NovelToon NovelToon

Gadis Kesayangan Tuan Agra

Gadis Pembawa Sial

Di sebuah pedesaan yang asri, tepatnya di kediaman keluarga Gunawan, sudah berhiaskan pernak pernik pernikahan, didekor dengan sedemikian rupa indahnya. Tetapi penghuni rumah bukan berbahagia melainkan suara isakan tangis lah yang saling bersahutan.

Suasana penuh bahagia itu sudah tidak ada lagi di sana. Bendera kuning pun sudah di kibarkan di beberapa sisi rumah.

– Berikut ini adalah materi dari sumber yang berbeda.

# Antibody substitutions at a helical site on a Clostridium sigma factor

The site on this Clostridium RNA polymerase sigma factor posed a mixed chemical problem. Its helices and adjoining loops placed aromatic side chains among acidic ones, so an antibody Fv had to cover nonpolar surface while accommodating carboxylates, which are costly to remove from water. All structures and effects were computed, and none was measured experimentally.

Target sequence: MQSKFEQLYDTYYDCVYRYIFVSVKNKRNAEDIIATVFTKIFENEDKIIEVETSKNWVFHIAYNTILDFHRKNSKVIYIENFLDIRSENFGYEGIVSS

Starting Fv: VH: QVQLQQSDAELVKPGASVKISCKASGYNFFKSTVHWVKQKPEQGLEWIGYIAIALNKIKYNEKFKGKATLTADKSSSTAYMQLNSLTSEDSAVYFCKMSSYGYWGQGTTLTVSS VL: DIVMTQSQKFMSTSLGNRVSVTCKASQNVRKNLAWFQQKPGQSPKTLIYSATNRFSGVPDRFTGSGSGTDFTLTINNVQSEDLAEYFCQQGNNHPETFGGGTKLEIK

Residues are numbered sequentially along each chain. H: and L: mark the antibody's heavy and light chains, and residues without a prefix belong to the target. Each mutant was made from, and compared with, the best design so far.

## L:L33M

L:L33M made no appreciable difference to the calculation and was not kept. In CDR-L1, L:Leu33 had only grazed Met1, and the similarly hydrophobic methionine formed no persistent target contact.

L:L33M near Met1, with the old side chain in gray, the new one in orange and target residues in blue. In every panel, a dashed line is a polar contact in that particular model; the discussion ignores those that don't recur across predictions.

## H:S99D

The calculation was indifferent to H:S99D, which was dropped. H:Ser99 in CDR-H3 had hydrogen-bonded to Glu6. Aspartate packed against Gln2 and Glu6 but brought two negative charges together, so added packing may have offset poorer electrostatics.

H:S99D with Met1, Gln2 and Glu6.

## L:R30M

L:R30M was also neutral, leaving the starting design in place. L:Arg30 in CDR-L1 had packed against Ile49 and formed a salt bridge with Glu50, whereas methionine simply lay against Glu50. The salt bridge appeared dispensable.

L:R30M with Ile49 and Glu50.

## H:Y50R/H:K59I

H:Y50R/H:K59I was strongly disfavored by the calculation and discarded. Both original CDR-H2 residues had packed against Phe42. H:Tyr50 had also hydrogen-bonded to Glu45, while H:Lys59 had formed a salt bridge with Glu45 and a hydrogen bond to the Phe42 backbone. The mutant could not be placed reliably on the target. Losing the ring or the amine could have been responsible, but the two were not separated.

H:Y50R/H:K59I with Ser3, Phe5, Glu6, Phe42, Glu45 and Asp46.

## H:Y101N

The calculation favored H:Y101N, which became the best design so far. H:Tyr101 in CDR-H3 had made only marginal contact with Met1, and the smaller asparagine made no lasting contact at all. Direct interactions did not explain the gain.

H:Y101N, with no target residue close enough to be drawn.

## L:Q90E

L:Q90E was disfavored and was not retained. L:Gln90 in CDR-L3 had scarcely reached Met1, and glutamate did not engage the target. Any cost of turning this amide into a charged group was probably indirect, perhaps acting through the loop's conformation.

Pelayat berdatangan setelah mendengar sebuah berita yang di gaungkan dari surau desa.

Seorang gadis sedang tertunduk dengan pilu karena di hadapannya terdapat sebuah jenazah pria yang di cintainya, di kelilingi sanak keluarga dan para tamu yang semestinya datang untuk turut berbahagia tapi harus menyampaikan kata berbelasungkawa.

Kiran Wulandari, nama gadis yang seharusnya menjadi ratu semalam di hari pernikahannya, kini menjelma menjadi gadis yang penuh duka. Dengan gaun pernikahan serba putih lengkap dengan riasan wajah yang cantik, Kiran malah membanjirinya dengan air mata yang terus saja mengalir bebas.

Kiran merasa menjadi gadis yang membawa sebuah kesialan dan itu yang di percayai oleh warga desa. Apabila seorang gadis di tinggalkan oleh kekasihnya tepat di hari pernikahan akan di cap sebagai gadis pembawa sial!

Bukan hanya orang lain, bahkan keluarga sendiri pun akan berpikiran seperti itu. Dan itu terbukti saat ini juga, sang ayah dari Kiran sudah bertolak pinggang setinggi dada dengan membawa sebuah tas besar yang berisikan baju-baju milik Kiran.

Sungguh, penderitaan Kiran sudah sangat lengkap. Kekasihnya yang meninggal di hari pernikahan mereka, dan sang Ayah yang sudah bersiap akan mengusirnya karena menganggap dirinya sebagai gadis pembawa kesialan.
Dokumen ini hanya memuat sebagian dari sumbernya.